Could you transcribe each entry below exactly, minus the images?

:: Data supplied ::
- - -

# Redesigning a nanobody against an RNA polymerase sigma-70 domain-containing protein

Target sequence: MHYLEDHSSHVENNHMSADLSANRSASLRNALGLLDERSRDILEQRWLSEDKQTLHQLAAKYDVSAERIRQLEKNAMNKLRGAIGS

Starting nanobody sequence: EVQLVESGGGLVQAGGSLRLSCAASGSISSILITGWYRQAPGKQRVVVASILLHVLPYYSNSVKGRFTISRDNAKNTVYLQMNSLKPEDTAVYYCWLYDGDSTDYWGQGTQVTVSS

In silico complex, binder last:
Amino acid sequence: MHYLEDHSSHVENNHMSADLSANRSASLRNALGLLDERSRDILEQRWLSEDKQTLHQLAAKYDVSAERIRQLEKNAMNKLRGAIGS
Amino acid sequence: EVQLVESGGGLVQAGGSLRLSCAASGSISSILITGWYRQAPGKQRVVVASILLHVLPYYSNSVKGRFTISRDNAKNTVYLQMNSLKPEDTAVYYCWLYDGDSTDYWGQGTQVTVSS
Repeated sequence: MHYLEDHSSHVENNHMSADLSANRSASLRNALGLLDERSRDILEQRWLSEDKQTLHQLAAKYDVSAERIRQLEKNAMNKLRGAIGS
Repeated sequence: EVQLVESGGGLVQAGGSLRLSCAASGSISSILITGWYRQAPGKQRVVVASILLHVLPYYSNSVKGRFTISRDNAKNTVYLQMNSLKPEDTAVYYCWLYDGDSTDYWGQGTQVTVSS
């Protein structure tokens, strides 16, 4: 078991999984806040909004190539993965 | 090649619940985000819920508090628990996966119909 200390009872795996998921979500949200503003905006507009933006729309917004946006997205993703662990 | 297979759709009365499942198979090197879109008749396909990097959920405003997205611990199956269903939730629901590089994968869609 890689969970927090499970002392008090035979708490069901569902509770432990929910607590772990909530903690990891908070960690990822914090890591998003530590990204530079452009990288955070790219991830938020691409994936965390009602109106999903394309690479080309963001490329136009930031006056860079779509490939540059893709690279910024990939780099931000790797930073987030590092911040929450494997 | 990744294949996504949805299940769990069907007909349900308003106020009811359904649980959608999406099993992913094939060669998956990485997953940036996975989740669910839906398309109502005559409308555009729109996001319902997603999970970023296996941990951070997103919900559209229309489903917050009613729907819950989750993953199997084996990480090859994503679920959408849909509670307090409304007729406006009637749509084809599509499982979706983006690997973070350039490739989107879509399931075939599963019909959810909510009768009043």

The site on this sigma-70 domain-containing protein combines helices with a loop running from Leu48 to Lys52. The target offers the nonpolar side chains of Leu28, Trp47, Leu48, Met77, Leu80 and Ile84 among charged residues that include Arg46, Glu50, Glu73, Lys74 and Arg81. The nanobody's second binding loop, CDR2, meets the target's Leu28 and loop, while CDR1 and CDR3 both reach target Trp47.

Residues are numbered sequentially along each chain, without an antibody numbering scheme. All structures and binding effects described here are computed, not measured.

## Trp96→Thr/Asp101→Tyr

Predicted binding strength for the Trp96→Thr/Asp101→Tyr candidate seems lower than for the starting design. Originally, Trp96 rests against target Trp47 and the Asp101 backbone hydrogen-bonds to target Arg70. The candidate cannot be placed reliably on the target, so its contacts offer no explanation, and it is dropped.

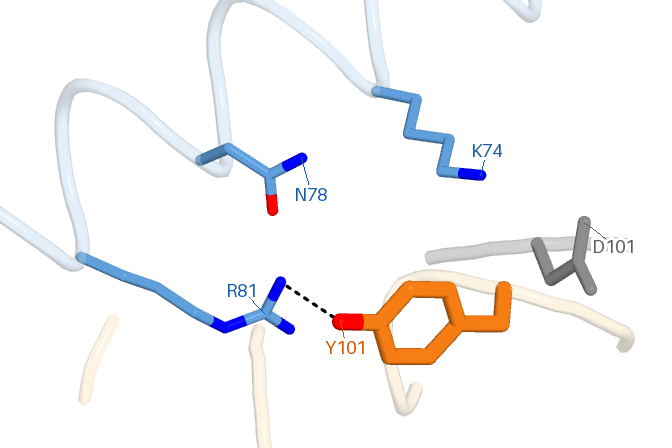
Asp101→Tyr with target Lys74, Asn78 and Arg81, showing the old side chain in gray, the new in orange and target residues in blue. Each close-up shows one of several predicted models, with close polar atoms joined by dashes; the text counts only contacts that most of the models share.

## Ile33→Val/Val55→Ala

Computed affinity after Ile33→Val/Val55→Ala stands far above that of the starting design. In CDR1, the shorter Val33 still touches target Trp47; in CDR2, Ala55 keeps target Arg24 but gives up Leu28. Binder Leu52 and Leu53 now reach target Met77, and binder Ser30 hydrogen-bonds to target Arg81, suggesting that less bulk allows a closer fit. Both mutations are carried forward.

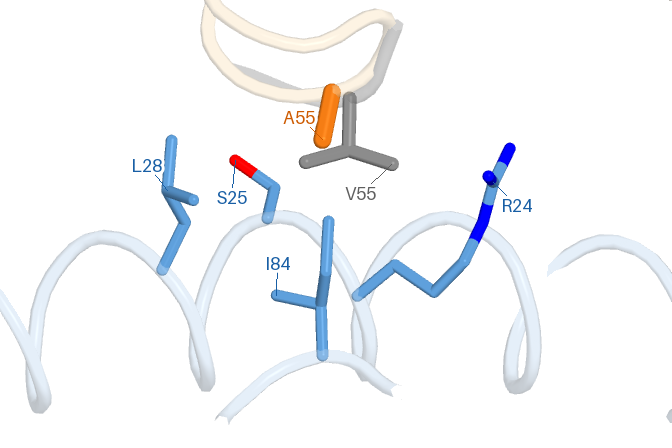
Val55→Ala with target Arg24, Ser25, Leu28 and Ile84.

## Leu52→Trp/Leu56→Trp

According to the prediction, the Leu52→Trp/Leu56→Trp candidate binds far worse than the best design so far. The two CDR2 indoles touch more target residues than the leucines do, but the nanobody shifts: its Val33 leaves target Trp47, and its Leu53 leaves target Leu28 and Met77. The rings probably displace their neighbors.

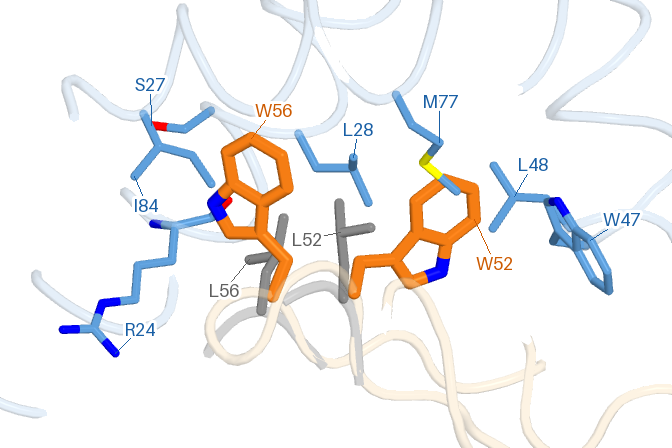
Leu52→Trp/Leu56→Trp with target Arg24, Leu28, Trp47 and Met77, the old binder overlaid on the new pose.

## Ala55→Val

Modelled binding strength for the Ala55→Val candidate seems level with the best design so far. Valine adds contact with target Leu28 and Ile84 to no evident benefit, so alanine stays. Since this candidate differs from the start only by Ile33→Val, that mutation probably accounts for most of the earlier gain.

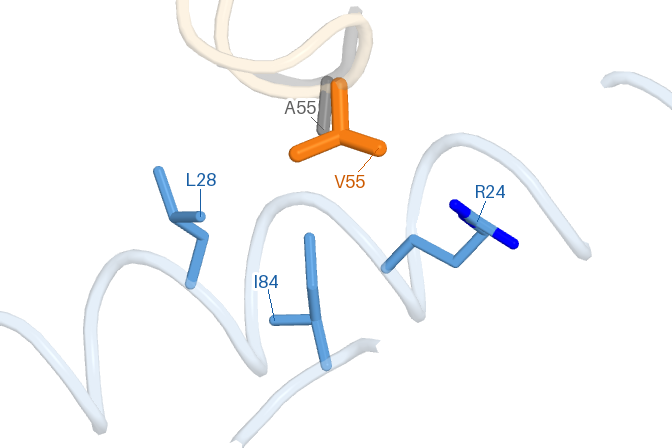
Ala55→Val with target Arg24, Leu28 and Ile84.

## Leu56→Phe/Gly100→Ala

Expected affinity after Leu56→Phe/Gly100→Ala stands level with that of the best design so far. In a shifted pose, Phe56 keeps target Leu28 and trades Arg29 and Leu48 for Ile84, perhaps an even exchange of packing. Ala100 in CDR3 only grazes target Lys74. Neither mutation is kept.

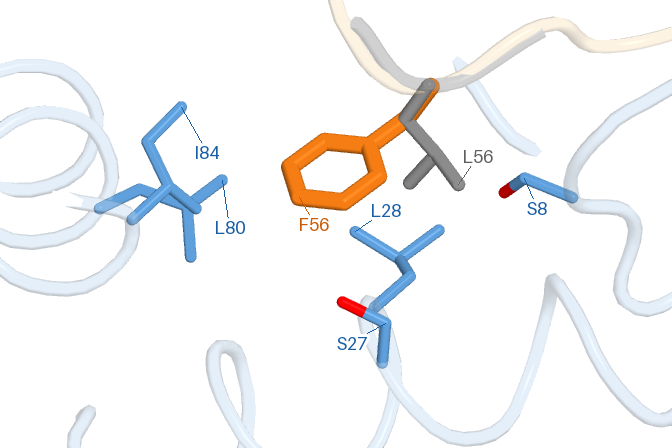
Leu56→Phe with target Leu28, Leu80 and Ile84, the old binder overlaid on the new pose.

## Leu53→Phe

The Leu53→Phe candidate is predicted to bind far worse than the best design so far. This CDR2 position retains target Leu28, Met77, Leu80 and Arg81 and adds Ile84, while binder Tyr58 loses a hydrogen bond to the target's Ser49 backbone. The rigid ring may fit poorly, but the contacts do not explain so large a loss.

- - -

:: Solution for this task ::
# Redesigning a nanobody against an RNA polymerase sigma-70 domain-containing protein

Target sequence: MHYLEDHSSHVENNHMSADLSANRSASLRNALGLLDERSRDILEQRWLSEDKQTLHQLAAKYDVSAERIRQLEKNAMNKLRGAIGS

Starting nanobody sequence: EVQLVESGGGLVQAGGSLRLSCAASGSISSILITGWYRQAPGKQRVVVASILLHVLPYYSNSVKGRFTISRDNAKNTVYLQMNSLKPEDTAVYYCWLYDGDSTDYWGQGTQVTVSS

In silico complex, binder last:
Amino acid sequence: MHYLEDHSSHVENNHMSADLSANRSASLRNALGLLDERSRDILEQRWLSEDKQTLHQLAAKYDVSAERIRQLEKNAMNKLRGAIGS
Amino acid sequence: EVQLVESGGGLVQAGGSLRLSCAASGSISSILITGWYRQAPGKQRVVVASILLHVLPYYSNSVKGRFTISRDNAKNTVYLQMNSLKPEDTAVYYCWLYDGDSTDYWGQGTQVTVSS
Repeated sequence: MHYLEDHSSHVENNHMSADLSANRSASLRNALGLLDERSRDILEQRWLSEDKQTLHQLAAKYDVSAERIRQLEKNAMNKLRGAIGS
Repeated sequence: EVQLVESGGGLVQAGGSLRLSCAASGSISSILITGWYRQAPGKQRVVVASILLHVLPYYSNSVKGRFTISRDNAKNTVYLQMNSLKPEDTAVYYCWLYDGDSTDYWGQGTQVTVSS
């Protein structure tokens, strides 16, 4: 078991999984806040909004190539993965 | 090649619940985000819920508090628990996966119909 200390009872795996998921979500949200503003905006507009933006729309917004946006997205993703662990 | 297979759709009365499942198979090197879109008749396909990097959920405003997205611990199956269903939730629901590089994968869609 890689969970927090499970002392008090035979708490069901569902509770432990929910607590772990909530903690990891908070960690990822914090890591998003530590990204530079452009990288955070790219991830938020691409994936965390009602109106999903394309690479080309963001490329136009930031006056860079779509490939540059893709690279910024990939780099931000790797930073987030590092911040929450494997 | 990744294949996504949805299940769990069907007909349900308003106020009811359904649980959608999406099993992913094939060669998956990485997953940036996975989740669910839906398309109502005559409308555009729109996001319902997603999970970023296996941990951070997103919900559209229309489903917050009613729907819950989750993953199997084996990480090859994503679920959408849909509670307090409304007729406006009637749509084809599509499982979706983006690997973070350039490739989107879509399931075939599963019909959810909510009768009043």

The site on this sigma-70 domain-containing protein combines helices with a loop running from Leu48 to Lys52. The target offers the nonpolar side chains of Leu28, Trp47, Leu48, Met77, Leu80 and Ile84 among charged residues that include Arg46, Glu50, Glu73, Lys74 and Arg81. The nanobody's second binding loop, CDR2, meets the target's Leu28 and loop, while CDR1 and CDR3 both reach target Trp47.

Residues are numbered sequentially along each chain, without an antibody numbering scheme. All structures and binding effects described here are computed, not measured.

## Trp96→Thr/Asp101→Tyr

Predicted binding strength for the Trp96→Thr/Asp101→Tyr candidate seems lower than for the starting design. Originally, Trp96 rests against target Trp47 and the Asp101 backbone hydrogen-bonds to target Arg70. The candidate cannot be placed reliably on the target, so its contacts offer no explanation, and it is dropped.

Asp101→Tyr with target Lys74, Asn78 and Arg81, showing the old side chain in gray, the new in orange and target residues in blue. Each close-up shows one of several predicted models, with close polar atoms joined by dashes; the text counts only contacts that most of the models share.

## Ile33→Val/Val55→Ala

Computed affinity after Ile33→Val/Val55→Ala stands far above that of the starting design. In CDR1, the shorter Val33 still touches target Trp47; in CDR2, Ala55 keeps target Arg24 but gives up Leu28. Binder Leu52 and Leu53 now reach target Met77, and binder Ser30 hydrogen-bonds to target Arg81, suggesting that less bulk allows a closer fit. Both mutations are carried forward.

Val55→Ala with target Arg24, Ser25, Leu28 and Ile84.

## Leu52→Trp/Leu56→Trp

According to the prediction, the Leu52→Trp/Leu56→Trp candidate binds far worse than the best design so far. The two CDR2 indoles touch more target residues than the leucines do, but the nanobody shifts: its Val33 leaves target Trp47, and its Leu53 leaves target Leu28 and Met77. The rings probably displace their neighbors.

Leu52→Trp/Leu56→Trp with target Arg24, Leu28, Trp47 and Met77, the old binder overlaid on the new pose.

## Ala55→Val

Modelled binding strength for the Ala55→Val candidate seems level with the best design so far. Valine adds contact with target Leu28 and Ile84 to no evident benefit, so alanine stays. Since this candidate differs from the start only by Ile33→Val, that mutation probably accounts for most of the earlier gain.

Ala55→Val with target Arg24, Leu28 and Ile84.

## Leu56→Phe/Gly100→Ala

Expected affinity after Leu56→Phe/Gly100→Ala stands level with that of the best design so far. In a shifted pose, Phe56 keeps target Leu28 and trades Arg29 and Leu48 for Ile84, perhaps an even exchange of packing. Ala100 in CDR3 only grazes target Lys74. Neither mutation is kept.

Leu56→Phe with target Leu28, Leu80 and Ile84, the old binder overlaid on the new pose.

## Leu53→Phe

The Leu53→Phe candidate is predicted to bind far worse than the best design so far. This CDR2 position retains target Leu28, Met77, Leu80 and Arg81 and adds Ile84, while binder Tyr58 loses a hydrogen bond to the target's Ser49 backbone. The rigid ring may fit poorly, but the contacts do not explain so large a loss.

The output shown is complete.